● **ACTIVITY**
Write out exactly the lines running from the one with "Prediction: No, binding" to the last line of the entries, keeping both the first and the last.

==== DATA UNDER STUDY ====

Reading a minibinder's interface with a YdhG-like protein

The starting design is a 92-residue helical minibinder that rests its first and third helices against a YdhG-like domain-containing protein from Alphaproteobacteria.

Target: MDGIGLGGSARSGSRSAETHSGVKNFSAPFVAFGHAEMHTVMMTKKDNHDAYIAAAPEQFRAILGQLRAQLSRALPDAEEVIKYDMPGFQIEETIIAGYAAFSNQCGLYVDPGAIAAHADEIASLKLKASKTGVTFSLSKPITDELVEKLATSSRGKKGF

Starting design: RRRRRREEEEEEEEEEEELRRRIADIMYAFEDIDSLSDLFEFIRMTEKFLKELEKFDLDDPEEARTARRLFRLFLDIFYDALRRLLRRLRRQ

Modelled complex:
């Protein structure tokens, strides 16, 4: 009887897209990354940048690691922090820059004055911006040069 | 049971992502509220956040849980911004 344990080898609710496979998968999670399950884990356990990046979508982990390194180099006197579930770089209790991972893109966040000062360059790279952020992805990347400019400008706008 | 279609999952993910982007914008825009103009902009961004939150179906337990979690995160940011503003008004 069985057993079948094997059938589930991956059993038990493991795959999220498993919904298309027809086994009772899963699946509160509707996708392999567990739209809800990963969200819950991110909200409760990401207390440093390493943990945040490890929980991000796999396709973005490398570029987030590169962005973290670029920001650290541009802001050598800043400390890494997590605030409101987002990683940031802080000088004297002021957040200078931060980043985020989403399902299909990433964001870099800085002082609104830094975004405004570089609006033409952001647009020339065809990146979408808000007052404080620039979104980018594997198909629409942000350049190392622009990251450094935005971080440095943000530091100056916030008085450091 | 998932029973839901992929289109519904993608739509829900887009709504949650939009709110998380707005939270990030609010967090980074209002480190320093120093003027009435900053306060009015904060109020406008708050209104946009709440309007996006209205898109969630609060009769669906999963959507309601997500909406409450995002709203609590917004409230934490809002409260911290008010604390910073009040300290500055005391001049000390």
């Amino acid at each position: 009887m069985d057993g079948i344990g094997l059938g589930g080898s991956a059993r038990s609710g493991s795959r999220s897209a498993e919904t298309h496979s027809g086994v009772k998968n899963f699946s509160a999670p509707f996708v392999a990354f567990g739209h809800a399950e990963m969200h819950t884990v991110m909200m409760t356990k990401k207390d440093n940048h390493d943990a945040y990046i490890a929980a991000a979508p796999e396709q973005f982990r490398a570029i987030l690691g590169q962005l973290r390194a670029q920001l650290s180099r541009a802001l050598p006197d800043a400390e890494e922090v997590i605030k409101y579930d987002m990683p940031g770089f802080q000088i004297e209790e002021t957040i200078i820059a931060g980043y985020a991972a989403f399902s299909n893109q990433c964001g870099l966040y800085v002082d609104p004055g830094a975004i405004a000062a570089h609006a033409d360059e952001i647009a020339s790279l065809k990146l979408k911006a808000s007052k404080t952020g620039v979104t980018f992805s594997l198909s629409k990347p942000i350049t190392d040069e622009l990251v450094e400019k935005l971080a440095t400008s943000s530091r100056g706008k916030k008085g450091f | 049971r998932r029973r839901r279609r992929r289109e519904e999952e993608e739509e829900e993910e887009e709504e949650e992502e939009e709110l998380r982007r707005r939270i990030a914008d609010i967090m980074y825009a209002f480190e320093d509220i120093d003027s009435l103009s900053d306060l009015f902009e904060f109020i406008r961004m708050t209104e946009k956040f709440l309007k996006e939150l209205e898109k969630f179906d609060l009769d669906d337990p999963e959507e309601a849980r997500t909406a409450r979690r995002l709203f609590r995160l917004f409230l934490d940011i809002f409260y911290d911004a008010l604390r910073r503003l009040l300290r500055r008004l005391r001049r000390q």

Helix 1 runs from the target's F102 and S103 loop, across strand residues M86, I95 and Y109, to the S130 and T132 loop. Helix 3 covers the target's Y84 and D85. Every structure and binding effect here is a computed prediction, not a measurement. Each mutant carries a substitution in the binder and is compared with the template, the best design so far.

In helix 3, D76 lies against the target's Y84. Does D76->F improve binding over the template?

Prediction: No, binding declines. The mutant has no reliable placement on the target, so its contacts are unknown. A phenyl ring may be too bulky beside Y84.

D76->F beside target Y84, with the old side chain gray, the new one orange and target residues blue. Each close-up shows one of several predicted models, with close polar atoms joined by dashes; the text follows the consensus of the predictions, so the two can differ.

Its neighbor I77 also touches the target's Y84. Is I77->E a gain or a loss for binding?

====

● **SOLUTION FOR THIS TASK**
Prediction: No, binding declines. The mutant has no reliable placement on the target, so its contacts are unknown. A phenyl ring may be too bulky beside Y84.

D76->F beside target Y84, with the old side chain gray, the new one orange and target residues blue. Each close-up shows one of several predicted models, with close polar atoms joined by dashes; the text follows the consensus of the predictions, so the two can differ.

Its neighbor I77 also touches the target's Y84. Is I77->E a gain or a loss for binding?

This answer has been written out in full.